31 Mart vakasına yakın tarihlerde sultan II. Abdülhamit’i tahttan indirmek gayesi ile İstanbul’u padişah adına ortalığı kana bulayanlarla bu isyanı bastırma gerekçesi ile Selanik’ten hareket edenler (Hareket Ordusu) aynı mihraklardı, aynı kirli ellerdi; İttihatçılardı.
Hz. Osman’ı katledenler yapabilselerdi Hz. Ali’nin yerinde kendilerini halife yapmak isterlerdi. Ancak olmadı. Fakat Hz. Ali'nin halifeliği döneminde etkin oldular. Hz.Ali'ye soluk aldırmadılar. İhtilafı bu günlere kadar gelen kanlı kardeş kavgalarına sebep oldular.

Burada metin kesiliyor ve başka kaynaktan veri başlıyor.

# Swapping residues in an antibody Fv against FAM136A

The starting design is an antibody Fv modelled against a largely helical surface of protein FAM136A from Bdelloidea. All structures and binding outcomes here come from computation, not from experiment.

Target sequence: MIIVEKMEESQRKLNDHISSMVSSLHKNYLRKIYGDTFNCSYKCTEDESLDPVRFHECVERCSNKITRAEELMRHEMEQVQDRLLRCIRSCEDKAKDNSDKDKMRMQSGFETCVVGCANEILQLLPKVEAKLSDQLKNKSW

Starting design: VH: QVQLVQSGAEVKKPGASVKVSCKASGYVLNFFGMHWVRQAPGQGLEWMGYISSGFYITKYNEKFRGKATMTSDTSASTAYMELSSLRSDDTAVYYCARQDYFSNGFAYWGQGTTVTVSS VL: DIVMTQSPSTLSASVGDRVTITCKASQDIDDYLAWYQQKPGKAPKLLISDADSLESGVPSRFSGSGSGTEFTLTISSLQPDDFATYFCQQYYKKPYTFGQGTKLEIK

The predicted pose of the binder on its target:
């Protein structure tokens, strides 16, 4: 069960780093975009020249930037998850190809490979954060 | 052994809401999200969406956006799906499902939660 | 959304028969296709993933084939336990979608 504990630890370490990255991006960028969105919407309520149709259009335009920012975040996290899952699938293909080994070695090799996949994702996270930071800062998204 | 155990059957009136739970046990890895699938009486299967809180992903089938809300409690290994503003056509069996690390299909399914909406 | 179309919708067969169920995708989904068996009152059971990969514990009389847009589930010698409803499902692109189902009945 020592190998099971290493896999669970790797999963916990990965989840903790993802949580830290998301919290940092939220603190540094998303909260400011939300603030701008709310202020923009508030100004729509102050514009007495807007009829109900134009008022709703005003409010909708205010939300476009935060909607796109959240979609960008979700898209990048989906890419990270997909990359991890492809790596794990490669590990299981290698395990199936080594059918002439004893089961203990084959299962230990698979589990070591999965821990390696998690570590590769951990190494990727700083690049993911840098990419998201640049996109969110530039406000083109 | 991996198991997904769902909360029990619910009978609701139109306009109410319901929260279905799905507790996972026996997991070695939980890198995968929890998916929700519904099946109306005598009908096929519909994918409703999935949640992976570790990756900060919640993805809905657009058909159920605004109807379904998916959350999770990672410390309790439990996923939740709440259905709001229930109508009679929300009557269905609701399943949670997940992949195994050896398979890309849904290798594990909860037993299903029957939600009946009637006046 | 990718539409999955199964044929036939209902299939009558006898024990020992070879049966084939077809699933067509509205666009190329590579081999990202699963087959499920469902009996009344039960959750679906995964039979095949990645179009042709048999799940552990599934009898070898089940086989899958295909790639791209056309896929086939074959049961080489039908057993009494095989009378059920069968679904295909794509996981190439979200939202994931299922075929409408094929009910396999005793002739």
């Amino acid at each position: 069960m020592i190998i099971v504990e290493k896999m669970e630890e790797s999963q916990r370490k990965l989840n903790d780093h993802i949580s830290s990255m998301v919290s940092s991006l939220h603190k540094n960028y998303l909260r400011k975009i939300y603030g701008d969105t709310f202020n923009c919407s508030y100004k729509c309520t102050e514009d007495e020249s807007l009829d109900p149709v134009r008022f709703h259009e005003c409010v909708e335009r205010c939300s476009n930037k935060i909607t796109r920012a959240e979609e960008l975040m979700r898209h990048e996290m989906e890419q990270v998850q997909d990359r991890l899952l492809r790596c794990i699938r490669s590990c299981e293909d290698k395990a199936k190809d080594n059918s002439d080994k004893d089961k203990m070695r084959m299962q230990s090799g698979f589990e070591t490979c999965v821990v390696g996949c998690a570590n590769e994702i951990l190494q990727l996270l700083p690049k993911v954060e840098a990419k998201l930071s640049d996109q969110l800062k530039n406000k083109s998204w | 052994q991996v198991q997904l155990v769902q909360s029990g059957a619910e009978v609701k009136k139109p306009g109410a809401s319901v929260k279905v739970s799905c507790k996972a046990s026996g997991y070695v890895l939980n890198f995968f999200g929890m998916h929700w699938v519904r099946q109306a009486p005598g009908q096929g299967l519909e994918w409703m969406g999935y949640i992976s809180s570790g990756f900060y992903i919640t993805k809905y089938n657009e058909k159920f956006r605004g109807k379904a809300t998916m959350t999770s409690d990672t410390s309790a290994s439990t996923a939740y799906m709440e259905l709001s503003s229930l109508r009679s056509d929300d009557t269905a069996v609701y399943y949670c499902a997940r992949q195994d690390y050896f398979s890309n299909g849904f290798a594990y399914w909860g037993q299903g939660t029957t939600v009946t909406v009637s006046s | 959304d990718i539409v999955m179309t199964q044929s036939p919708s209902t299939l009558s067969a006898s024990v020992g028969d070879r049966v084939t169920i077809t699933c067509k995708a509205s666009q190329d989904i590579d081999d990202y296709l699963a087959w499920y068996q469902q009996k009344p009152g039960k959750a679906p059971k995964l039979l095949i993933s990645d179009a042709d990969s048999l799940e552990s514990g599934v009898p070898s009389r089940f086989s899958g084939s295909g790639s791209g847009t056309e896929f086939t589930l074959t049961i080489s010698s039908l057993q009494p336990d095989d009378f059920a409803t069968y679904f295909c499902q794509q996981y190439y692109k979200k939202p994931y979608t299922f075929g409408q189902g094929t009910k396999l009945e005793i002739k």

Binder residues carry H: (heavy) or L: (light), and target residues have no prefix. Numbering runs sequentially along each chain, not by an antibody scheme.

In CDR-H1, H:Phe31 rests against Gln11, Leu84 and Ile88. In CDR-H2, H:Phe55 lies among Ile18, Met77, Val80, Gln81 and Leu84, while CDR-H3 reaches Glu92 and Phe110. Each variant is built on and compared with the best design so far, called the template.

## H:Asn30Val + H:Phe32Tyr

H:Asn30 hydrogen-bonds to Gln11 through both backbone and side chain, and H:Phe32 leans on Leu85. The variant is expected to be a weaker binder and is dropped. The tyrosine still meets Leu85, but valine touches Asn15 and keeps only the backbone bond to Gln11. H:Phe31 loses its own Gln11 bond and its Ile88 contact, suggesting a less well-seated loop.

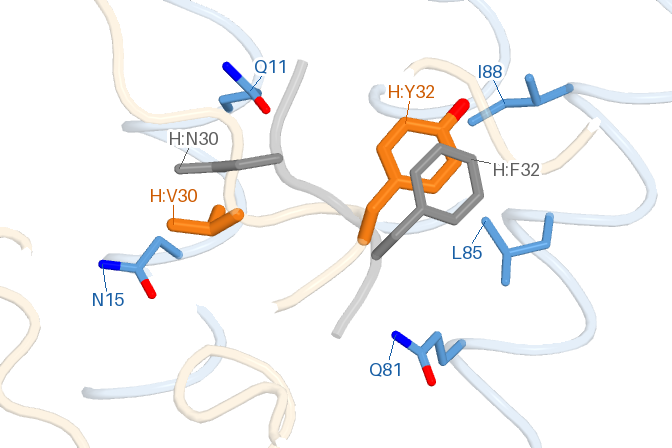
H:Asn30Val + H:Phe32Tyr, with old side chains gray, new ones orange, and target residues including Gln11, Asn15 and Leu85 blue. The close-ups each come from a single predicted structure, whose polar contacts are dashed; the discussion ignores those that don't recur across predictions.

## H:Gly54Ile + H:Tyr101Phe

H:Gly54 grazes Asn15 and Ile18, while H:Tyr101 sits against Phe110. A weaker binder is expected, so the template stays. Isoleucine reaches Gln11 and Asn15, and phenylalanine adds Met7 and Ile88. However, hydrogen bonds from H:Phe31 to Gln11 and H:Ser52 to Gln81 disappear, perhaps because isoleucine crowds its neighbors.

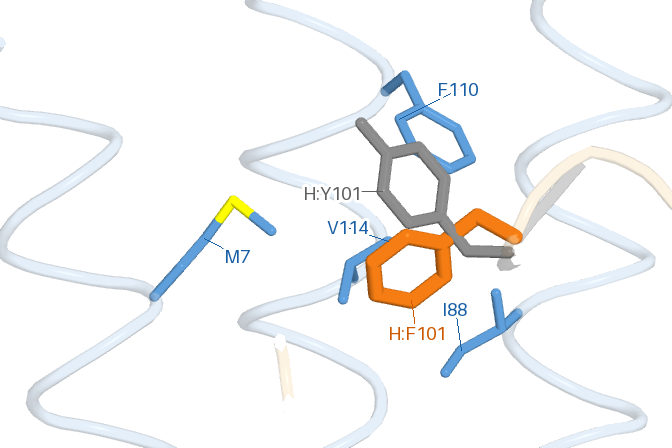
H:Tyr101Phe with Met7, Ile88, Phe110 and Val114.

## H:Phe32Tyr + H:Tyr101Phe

Kuran’ı Kerime baktığımızda Rusya’da bir “bakara olayı” yaşanmışa benziyor. Hz. Musa (r.a) zamanında bir kimse, cinayet işlemiş ve cenazeyi zaten düşmanı olan fakat olaydan haberi olmayan bir masum kişinin bahçesine bıraktı. Ve cinayet suçu malum düşmanlığından ötürü suçsuz bir insanın üzerine kaldı. Bu cinayeti aydınlatması için Hz. Musa’ya müracaat ettiler. Ve sonrasında cinayeti aydınlatmak için Hz. Musa ile İsrailoğulları arasında Bakara Suresinde anlatılan “bakara olayı” yaşandı.
Kimin eliyle meydana gelirse gelsin- ki bu tür olaylar daha çok devlet eliyle gerçekleşir- Alman Parlamentosu’nda 1933’te Rusların ne kadar büyük bir düşman olduğunu halkın idrak etmesini temin etmek ve toplumsal düzeni sağlamak için Reichstag Yangını çıkarıldı. Evet bir zamanlar Rusların ne denli tehlikeli bir düşman olduğunu halka idrak ettirmek için yapılan bu tertibin bir benzerini bugün Ruslar, Ukrayna'yı suçlayıp halkının desteğini temin etmek adına tertiplediğini görüyoruz. O tarihte Almanlar kendi parlamentolarını yaktılar, şimdi ise Ruslar kendi gösteri ve fuar merkezini yaktılar. Olaylar ne kadar da birbirine benziyor.
Bu tür operasyonların adı ne olursa olsun darbe, isyan veya olay hepsi cinayetlere, haksızlıklara sebep olması ve bütün bir topluluğun veya milletin kanına girmesi, kandırılması açısından büyük bir zulümdür.